La denuncia de la falta de legitimación

Fuera de estos casos de inexistencia del derecho de "acción", de la preservación de la infracción de los derechos fundamentales a la tutela y de defensa, de los supuestos de ausencia de capacidad de conducción procesal o de la falta de litisconsorcio pasivo necesario, el examen de la legitimación ha de efectuarse, previa denuncia del demandado en su escrito de contestación a la demanda y resolverse en la sentencia como elemento de la fundamentación de la pretensión, de examen previo a la cuestión de fondo.

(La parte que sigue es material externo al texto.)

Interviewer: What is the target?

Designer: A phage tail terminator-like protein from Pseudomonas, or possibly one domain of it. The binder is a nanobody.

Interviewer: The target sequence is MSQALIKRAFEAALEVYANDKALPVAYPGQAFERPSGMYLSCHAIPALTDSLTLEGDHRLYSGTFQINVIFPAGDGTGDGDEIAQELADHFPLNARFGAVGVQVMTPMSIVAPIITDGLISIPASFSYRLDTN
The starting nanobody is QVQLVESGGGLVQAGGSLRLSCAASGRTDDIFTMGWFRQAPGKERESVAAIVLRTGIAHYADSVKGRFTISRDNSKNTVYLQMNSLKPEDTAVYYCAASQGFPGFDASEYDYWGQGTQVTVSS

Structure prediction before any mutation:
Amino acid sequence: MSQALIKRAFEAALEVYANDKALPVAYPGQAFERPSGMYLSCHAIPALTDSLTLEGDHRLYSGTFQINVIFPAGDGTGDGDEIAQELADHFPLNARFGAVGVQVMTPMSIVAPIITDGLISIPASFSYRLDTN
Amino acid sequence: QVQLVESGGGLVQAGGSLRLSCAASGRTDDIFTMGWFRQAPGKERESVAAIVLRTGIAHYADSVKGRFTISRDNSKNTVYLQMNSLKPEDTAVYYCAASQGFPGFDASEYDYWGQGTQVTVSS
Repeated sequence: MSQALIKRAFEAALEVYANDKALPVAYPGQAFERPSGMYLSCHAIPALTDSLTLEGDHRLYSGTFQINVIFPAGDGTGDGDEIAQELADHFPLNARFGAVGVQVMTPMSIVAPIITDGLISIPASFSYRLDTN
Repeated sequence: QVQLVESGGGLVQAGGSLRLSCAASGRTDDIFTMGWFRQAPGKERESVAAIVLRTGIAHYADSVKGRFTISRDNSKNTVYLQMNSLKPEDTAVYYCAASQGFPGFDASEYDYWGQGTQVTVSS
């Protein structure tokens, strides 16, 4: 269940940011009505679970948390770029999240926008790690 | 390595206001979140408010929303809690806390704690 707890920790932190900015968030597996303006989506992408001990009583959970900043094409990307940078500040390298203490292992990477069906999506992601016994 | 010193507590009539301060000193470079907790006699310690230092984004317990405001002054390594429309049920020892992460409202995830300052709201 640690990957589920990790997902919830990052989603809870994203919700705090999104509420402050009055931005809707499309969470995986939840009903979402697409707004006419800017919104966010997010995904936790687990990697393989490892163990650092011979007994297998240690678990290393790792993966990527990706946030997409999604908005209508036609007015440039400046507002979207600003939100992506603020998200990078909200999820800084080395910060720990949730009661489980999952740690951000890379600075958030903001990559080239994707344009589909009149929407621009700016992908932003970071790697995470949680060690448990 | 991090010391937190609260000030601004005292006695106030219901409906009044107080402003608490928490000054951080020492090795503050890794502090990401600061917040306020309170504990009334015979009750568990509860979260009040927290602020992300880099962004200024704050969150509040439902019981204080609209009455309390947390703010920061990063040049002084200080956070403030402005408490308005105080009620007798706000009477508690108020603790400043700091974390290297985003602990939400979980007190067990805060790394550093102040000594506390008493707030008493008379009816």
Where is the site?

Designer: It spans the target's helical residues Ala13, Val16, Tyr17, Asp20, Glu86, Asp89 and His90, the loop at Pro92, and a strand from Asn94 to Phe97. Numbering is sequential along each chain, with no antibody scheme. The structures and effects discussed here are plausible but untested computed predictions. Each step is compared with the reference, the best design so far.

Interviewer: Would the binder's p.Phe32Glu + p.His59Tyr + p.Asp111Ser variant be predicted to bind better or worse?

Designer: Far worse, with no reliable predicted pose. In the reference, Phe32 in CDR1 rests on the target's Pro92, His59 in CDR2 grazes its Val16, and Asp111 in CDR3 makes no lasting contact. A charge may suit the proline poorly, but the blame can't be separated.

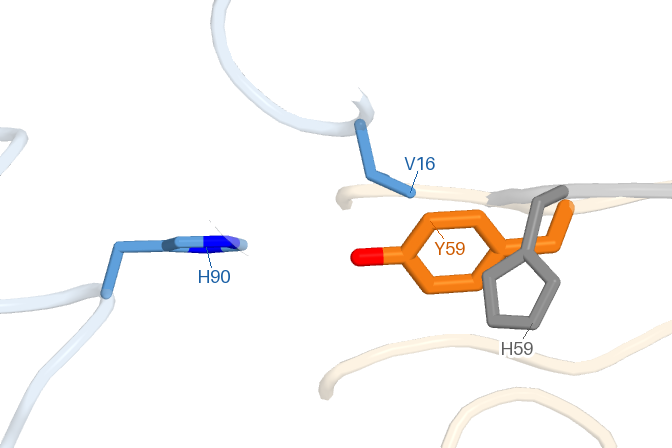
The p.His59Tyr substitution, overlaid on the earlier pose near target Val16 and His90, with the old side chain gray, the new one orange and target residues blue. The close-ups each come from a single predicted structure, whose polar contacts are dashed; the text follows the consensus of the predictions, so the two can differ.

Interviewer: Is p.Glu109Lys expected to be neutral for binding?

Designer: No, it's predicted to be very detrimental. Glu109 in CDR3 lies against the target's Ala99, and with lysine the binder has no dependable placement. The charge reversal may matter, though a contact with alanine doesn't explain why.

Incumbe al demandante la carga procesal de adjuntar a su escrito de demanda el documento justificativo de su legitimación material (el título o contrato que acredita la titularidad del derecho discutido o, como señala el art. 265.1.1, "los documentos en que las partes funden su derecho a la tutela judicial que pretenden"). Si tales documentos no se encontraran en los supuestos de conducción procesal contemplados en el art. 266, el juez, ante su omisión, no podrá por dicha causa dejar de admitir la demanda (art. 269.2); pero el demandado habrá de alegar, en su escrito de contestación, la pertinente excepción de falta de legitimación activa o pasiva (art. 405). Según la jurisprudencia del TS dicha excepción ha de alegarse expresamente en dicha contestación, sin que pueda "ex novo" invocarse en la apelación, o en la casación el no planteamiento de dicha excepción ocasiona el reconocimiento de la legitimación activa y pasiva por parte del demandado, sin que pueda posteriormente negarla, pues atentaría al principio de que "nadie puede ir contra sus propios actos".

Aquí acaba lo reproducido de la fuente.